===== Working data =====
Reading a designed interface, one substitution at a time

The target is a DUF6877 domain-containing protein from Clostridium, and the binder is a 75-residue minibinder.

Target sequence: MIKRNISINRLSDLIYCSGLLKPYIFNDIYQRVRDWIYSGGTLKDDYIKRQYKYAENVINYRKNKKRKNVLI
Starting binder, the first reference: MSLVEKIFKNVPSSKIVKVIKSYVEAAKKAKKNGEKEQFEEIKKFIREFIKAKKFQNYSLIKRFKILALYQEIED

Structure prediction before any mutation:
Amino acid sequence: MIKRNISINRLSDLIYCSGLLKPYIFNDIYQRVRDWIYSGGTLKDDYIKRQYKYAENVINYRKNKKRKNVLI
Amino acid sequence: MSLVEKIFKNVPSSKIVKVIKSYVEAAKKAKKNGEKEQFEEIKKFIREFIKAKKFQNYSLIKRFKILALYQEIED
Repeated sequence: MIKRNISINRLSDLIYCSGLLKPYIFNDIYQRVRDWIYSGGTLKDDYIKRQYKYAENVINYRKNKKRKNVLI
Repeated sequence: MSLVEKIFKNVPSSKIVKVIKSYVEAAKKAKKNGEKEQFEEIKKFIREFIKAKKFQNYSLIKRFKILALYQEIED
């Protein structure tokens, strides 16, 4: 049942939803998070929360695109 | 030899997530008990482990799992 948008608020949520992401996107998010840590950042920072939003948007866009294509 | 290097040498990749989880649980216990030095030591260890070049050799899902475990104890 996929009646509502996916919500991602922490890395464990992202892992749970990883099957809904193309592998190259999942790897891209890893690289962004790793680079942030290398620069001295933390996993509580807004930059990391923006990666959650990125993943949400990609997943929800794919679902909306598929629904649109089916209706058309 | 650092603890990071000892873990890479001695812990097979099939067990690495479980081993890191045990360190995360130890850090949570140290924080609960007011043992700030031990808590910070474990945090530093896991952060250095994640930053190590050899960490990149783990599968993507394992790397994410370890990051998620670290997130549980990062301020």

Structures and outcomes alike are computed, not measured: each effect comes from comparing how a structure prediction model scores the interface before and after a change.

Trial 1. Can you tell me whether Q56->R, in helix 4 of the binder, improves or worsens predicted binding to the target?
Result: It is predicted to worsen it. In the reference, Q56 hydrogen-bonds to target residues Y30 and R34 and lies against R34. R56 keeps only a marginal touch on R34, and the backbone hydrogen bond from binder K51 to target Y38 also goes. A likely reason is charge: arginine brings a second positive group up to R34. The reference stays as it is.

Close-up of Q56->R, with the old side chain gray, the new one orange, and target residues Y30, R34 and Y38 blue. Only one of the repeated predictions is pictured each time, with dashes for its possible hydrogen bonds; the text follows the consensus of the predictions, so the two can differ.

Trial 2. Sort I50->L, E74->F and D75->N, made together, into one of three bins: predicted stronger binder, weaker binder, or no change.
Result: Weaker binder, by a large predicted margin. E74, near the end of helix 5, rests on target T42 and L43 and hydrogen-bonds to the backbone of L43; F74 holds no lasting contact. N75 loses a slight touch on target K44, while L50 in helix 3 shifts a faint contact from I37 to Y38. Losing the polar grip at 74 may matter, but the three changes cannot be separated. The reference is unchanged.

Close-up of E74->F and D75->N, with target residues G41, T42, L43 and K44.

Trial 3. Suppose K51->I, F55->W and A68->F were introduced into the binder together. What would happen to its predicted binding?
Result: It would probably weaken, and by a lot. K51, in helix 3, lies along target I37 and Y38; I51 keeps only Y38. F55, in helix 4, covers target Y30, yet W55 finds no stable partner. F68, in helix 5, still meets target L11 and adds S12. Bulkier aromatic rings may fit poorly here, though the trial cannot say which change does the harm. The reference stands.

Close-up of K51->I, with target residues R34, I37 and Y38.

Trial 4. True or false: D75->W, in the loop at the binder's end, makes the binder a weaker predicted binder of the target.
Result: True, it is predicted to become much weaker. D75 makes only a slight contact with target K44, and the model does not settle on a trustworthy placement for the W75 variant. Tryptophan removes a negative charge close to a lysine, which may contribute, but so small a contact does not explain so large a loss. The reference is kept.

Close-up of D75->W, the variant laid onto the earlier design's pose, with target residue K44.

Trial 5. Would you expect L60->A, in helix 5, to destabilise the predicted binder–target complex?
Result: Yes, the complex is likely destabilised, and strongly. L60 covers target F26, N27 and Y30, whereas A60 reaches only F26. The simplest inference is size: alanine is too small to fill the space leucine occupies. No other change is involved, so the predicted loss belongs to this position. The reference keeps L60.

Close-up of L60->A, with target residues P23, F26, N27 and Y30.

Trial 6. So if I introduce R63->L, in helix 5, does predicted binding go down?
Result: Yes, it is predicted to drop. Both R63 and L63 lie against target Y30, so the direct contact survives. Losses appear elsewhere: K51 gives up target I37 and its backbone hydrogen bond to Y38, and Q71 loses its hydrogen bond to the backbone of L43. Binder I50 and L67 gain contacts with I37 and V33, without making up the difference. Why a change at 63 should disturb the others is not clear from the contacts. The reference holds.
=====
Each line of the records above that includes the string "touch" should be counted. Report the total alone.

2